Leslie Winn Satcher (born 1962) is a singer-songwriter based in Nashville, Tennessee. She has recorded two albums of her own, and has additionally co-written several singles for such artists as George Strait, Martina McBride, Pam Tillis, Gretchen Wilson, Patty Loveless, and Vince Gill.

==Biography and career==
Satcher grew up in her birthplace of Paris, Texas, United States, where she sang in local churches and schools – an experience which she lists as one of her biggest influences. In an interveiew, she recounted that the first song she wrote was when she was 15, about a boy. In 1989, she moved to Nashville, Tennessee to pursue her dream of being a country music singer. However, she found a niche writing the songs for which she is most well known—including many by notable country music acts like Patty Loveless, Vince Gill, Willie Nelson, and Reba McEntire. Pam Tillis reached number 12 on the country charts in 1998 with Satcher's "I Said a Prayer". In 2002, Martina McBride's performance of her song "When God-Fearin' Women Get the Blues" reached number 8 in the United States, while her 2006 song "Politically Uncorrect", performed by Merle Haggard and Gretchen Wilson, reached number 23 and was nominated for a Grammy award.

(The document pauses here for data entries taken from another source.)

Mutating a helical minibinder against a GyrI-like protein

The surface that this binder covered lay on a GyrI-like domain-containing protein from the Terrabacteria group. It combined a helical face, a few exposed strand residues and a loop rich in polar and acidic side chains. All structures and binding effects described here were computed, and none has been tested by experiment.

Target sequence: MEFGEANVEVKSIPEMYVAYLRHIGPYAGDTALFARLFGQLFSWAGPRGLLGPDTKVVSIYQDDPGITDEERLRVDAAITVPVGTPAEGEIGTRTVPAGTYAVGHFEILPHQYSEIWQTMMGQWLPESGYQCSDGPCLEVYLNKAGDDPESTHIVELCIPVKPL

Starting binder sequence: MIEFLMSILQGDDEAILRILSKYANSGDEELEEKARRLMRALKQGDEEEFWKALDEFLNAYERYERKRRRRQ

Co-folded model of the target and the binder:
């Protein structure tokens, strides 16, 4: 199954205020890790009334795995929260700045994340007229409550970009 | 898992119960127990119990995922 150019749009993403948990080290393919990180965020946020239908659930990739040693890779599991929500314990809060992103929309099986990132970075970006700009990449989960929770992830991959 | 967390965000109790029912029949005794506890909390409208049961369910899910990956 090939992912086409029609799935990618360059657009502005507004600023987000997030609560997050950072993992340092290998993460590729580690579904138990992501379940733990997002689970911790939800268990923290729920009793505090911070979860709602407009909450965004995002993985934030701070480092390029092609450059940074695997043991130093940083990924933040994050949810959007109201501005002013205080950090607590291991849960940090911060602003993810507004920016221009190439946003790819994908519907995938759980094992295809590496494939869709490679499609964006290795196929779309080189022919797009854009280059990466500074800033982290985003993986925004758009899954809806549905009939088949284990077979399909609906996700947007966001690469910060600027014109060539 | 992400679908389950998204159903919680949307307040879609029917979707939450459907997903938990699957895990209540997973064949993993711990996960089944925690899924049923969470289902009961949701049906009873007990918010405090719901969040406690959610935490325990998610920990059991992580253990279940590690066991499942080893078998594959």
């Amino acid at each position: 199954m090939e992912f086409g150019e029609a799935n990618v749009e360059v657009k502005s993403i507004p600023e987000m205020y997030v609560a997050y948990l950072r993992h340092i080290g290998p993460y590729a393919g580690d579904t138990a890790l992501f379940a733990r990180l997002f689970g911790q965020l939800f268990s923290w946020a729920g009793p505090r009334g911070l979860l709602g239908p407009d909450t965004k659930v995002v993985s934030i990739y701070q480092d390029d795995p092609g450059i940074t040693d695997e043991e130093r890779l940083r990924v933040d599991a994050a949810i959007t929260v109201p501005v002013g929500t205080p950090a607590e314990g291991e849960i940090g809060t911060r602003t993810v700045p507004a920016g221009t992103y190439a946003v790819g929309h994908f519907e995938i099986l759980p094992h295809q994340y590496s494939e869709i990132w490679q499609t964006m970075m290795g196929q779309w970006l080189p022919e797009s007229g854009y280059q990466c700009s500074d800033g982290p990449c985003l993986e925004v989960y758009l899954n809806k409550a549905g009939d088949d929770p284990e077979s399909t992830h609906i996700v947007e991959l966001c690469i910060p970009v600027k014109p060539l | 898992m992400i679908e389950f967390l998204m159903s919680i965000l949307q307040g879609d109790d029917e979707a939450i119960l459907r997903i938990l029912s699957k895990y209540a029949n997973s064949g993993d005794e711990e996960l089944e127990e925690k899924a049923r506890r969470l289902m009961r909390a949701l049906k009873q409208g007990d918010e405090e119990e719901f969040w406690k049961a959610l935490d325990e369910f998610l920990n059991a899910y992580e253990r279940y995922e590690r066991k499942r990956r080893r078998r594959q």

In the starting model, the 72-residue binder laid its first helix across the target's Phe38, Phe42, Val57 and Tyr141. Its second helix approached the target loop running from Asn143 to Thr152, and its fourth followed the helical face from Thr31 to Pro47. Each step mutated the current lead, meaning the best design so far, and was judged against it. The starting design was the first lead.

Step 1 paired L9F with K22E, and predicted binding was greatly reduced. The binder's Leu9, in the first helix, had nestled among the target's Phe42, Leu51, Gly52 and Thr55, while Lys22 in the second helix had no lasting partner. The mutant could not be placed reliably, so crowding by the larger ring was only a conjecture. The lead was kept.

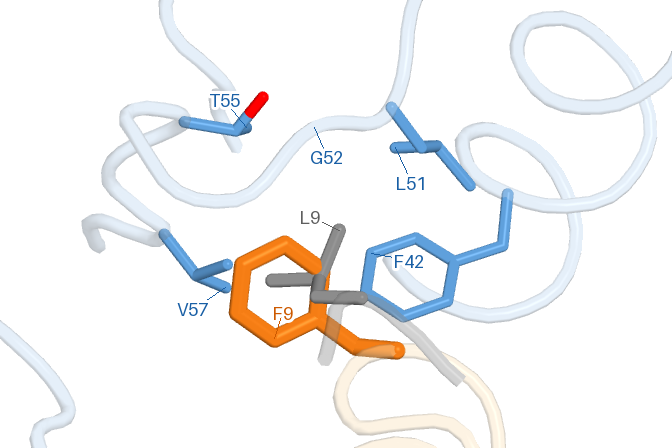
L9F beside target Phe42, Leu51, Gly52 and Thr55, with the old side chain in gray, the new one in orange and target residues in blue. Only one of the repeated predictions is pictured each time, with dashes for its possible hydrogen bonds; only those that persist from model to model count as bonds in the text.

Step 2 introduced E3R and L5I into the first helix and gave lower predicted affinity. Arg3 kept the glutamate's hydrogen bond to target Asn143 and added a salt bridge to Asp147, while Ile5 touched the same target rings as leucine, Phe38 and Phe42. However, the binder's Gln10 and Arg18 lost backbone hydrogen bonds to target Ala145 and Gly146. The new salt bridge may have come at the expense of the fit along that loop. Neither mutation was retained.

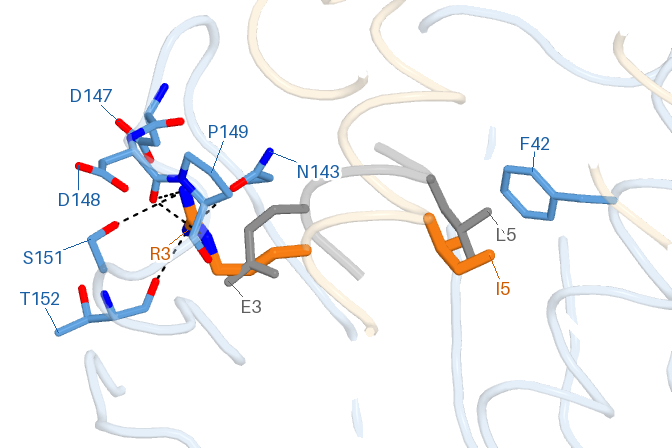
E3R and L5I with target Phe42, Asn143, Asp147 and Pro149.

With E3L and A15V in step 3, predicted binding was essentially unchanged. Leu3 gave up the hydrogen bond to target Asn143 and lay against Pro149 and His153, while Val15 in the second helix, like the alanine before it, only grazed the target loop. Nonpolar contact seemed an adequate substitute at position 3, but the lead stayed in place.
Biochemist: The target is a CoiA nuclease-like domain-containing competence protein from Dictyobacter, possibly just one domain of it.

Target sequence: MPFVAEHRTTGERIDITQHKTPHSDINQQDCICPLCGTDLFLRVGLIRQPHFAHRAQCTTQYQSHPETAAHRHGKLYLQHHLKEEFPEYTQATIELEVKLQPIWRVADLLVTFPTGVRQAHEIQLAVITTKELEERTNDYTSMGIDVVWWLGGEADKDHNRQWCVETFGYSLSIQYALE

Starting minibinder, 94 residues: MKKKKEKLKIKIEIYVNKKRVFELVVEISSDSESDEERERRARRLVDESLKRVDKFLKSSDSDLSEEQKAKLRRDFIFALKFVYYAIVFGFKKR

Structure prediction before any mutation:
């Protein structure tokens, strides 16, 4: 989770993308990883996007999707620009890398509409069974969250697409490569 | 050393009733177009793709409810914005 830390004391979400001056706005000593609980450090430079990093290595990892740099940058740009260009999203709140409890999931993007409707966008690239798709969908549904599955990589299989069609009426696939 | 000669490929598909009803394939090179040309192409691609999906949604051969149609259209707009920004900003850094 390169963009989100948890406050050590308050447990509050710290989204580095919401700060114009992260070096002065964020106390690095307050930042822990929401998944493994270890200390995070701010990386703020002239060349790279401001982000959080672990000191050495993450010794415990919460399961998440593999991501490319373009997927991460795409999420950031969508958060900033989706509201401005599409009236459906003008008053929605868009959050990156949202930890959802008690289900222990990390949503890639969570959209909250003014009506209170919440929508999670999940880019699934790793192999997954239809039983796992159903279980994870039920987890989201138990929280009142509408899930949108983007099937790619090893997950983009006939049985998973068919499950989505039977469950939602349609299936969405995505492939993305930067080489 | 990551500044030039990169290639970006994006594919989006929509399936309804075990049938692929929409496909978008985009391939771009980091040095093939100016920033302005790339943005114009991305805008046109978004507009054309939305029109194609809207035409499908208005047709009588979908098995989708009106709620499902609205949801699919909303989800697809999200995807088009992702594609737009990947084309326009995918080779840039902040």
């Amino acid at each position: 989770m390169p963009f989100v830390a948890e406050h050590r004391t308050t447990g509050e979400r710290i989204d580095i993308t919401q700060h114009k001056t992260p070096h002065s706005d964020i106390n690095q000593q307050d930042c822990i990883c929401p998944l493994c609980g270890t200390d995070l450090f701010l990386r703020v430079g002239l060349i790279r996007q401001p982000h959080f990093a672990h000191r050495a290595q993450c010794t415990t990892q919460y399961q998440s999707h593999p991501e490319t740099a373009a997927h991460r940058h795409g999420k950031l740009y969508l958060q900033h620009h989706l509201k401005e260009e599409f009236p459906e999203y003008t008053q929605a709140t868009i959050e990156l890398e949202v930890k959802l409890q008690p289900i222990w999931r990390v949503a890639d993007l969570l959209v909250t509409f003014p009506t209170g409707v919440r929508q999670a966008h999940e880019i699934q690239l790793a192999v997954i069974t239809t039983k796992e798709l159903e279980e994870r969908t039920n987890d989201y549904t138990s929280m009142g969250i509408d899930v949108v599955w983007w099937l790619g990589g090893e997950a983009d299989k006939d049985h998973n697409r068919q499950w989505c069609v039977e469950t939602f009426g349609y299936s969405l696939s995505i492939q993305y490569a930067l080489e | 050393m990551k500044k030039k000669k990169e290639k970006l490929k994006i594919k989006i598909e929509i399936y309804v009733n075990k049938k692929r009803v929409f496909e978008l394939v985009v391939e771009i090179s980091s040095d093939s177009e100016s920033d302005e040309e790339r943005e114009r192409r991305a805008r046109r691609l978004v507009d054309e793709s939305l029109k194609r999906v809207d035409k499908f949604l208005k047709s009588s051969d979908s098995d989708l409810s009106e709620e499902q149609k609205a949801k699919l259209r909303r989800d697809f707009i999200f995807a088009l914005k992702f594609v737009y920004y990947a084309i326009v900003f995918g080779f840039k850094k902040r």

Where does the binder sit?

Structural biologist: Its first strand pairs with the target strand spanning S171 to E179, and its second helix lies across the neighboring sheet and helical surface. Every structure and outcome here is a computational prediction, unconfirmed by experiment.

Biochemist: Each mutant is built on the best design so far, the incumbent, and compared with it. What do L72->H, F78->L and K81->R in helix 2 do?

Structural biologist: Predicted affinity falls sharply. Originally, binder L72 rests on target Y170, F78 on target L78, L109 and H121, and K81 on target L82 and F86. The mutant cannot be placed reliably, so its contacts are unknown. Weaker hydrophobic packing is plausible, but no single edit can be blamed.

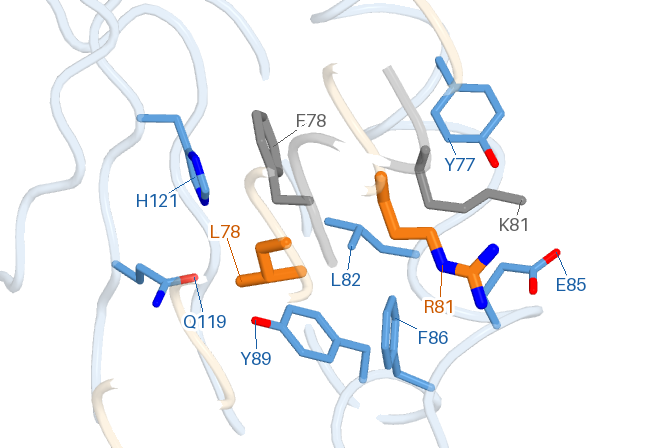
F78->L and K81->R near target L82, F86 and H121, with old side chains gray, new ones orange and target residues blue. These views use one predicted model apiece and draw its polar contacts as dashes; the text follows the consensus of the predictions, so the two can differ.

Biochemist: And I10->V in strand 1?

At the same time, her singing career also began to take off, following her signing with Warner Bros. Records, and the release of her first album Love Letters in 2002. This was followed by the independent release of Creation in 2005, which she has been touring to promote. Her work has met with critical acclaim, with the Texas State Legislature calling her:

[Able] to craft songs that capture the ears and hearts of music lovers and honoring her [...] for bringing further acclaim to the illustrious musical reputation of the Lone Star State; and, be it further [..] an expression of high regard by the Texas House of Representatives and Senate.

USA Today listed her as part of a "groundswell" in traditional country and bluegrass music. Leslie Satcher continues to write and sing, after taking some time off in 2006.

In 2008, two songs she co-wrote with Monty Holmes, "Troubadour" and "House Of Cash" were recorded by George Strait.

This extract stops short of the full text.